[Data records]
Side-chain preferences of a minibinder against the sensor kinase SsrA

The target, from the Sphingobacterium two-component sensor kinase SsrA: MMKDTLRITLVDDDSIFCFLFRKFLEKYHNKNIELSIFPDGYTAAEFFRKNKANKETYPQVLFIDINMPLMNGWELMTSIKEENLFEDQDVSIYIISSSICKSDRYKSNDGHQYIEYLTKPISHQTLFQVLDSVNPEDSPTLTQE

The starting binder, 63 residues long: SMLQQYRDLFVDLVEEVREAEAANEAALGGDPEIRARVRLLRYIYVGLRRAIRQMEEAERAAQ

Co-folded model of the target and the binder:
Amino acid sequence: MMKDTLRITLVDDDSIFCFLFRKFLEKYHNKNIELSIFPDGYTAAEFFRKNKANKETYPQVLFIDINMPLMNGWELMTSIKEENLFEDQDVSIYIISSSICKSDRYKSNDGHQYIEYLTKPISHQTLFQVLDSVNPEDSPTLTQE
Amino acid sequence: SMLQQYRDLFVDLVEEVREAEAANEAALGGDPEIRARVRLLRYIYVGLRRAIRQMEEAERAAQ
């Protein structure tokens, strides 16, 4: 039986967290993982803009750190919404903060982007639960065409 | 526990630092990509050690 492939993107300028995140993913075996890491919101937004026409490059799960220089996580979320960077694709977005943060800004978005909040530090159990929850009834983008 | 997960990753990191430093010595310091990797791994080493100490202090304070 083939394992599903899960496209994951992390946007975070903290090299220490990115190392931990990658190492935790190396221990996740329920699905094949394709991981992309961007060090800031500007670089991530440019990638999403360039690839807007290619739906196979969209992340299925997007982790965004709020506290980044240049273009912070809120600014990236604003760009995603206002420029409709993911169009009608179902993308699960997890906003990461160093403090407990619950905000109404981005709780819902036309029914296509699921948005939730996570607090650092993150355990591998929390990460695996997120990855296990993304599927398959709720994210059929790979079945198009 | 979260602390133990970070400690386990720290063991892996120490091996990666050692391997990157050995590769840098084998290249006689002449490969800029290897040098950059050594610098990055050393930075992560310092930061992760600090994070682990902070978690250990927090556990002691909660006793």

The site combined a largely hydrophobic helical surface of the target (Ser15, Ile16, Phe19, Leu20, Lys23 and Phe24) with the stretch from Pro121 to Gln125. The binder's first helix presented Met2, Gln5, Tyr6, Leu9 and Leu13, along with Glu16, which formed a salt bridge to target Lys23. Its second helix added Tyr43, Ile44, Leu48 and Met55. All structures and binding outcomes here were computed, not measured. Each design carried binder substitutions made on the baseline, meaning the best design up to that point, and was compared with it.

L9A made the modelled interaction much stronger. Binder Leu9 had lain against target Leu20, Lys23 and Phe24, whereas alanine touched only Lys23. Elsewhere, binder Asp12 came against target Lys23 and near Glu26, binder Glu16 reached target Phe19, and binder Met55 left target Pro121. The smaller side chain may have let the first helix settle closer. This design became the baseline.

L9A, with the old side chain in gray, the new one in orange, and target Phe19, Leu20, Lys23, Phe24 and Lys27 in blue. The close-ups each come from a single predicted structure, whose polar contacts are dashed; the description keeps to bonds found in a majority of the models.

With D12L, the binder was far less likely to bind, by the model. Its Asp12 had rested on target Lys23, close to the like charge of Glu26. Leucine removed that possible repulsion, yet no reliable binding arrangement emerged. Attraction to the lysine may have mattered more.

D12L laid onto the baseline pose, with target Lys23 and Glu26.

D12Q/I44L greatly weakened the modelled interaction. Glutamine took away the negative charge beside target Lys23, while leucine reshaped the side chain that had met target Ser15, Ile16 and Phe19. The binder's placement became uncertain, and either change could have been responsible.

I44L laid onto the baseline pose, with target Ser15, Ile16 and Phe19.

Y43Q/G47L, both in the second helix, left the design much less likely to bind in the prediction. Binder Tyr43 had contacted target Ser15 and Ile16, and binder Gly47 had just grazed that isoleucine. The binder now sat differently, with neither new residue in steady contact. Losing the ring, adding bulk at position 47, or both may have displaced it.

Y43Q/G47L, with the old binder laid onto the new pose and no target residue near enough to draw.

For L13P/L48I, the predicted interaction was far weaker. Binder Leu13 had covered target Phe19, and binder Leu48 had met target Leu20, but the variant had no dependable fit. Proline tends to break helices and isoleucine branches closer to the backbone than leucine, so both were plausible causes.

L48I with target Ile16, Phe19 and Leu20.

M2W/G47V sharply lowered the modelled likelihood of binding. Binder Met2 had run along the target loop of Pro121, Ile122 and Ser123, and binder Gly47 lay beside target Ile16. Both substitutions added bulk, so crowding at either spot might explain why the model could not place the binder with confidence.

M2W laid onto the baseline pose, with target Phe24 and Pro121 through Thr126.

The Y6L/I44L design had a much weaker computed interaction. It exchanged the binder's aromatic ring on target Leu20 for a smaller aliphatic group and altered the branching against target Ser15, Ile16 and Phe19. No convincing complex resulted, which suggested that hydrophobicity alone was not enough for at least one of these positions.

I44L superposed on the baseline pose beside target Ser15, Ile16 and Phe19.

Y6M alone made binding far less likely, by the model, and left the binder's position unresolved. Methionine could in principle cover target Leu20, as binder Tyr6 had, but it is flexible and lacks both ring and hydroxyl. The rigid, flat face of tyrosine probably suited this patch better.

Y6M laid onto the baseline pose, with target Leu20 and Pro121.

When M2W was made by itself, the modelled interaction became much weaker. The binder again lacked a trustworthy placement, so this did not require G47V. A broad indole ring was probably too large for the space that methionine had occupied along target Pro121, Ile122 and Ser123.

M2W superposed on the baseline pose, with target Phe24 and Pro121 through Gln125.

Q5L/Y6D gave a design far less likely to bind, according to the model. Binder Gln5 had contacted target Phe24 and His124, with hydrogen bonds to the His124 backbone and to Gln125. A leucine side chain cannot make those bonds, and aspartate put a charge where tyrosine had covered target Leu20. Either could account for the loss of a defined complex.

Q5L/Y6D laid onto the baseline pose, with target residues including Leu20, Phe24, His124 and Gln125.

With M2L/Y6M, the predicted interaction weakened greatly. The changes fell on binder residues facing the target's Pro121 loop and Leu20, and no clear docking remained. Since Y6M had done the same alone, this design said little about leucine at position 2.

...

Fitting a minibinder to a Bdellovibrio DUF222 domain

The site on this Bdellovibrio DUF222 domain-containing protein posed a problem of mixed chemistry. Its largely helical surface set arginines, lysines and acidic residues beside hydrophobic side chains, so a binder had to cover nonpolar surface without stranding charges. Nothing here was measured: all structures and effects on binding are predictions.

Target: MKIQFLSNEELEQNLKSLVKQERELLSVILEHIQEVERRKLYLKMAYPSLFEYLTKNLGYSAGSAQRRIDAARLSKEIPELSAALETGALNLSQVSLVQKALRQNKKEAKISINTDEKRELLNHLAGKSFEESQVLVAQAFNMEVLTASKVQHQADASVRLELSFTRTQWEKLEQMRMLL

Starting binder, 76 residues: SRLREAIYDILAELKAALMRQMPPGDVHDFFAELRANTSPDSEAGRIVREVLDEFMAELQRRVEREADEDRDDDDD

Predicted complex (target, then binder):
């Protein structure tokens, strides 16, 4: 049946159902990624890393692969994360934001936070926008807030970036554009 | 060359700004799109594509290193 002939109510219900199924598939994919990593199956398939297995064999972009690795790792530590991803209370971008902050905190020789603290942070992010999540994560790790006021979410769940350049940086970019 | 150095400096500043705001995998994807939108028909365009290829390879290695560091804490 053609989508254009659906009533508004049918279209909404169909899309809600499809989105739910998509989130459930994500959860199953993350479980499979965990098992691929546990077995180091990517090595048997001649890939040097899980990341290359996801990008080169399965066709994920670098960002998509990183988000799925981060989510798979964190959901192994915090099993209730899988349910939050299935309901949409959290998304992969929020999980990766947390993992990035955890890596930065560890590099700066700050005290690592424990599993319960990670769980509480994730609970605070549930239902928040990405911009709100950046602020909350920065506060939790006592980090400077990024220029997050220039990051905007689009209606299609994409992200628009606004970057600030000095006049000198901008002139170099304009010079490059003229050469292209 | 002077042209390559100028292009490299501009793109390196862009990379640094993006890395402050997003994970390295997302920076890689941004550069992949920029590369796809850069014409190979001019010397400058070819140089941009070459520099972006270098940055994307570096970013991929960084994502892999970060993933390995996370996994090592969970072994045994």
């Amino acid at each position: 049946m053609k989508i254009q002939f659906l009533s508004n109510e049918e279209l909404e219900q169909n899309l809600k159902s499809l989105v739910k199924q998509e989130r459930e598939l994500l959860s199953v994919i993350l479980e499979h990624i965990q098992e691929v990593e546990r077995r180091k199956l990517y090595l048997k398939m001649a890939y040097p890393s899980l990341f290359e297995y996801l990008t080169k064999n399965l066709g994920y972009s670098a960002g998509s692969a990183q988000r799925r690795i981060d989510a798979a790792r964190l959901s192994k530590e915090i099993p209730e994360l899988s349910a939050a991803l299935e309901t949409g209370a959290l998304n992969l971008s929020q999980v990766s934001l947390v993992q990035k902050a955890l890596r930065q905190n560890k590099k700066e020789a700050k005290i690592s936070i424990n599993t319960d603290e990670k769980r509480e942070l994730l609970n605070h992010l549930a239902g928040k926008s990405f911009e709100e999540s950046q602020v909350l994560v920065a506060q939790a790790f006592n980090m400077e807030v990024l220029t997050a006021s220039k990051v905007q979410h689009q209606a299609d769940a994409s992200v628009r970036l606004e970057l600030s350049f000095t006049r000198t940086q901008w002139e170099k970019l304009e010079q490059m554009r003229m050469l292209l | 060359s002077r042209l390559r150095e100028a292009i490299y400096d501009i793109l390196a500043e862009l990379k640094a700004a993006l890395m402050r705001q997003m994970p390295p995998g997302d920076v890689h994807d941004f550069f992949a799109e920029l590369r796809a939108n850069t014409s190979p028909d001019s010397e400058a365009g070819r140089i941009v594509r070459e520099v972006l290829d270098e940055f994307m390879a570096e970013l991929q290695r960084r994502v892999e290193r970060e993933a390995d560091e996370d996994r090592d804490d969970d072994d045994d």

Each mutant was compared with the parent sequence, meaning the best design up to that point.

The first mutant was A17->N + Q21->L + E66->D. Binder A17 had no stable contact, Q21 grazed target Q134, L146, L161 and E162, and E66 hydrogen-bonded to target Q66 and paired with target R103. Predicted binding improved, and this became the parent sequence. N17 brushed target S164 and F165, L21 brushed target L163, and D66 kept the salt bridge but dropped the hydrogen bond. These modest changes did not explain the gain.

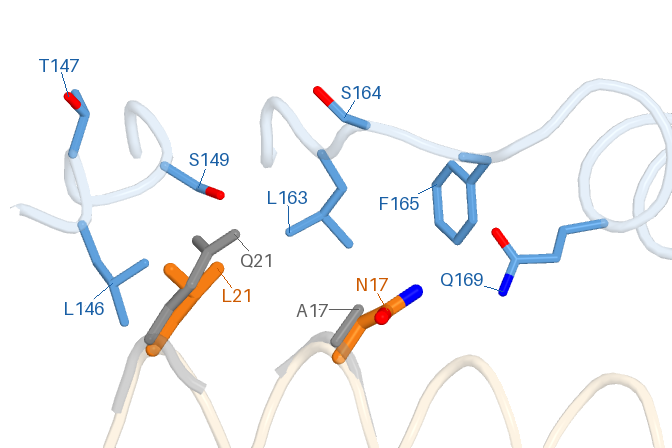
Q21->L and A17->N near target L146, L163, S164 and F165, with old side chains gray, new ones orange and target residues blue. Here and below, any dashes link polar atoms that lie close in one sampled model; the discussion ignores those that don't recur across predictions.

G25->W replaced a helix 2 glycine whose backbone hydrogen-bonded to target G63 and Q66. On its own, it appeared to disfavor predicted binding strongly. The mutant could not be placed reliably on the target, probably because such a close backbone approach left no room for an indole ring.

__Problem statement__. Once you have counted the lines above containing the word "mutant", state that number and nothing more.

__Task output__. 3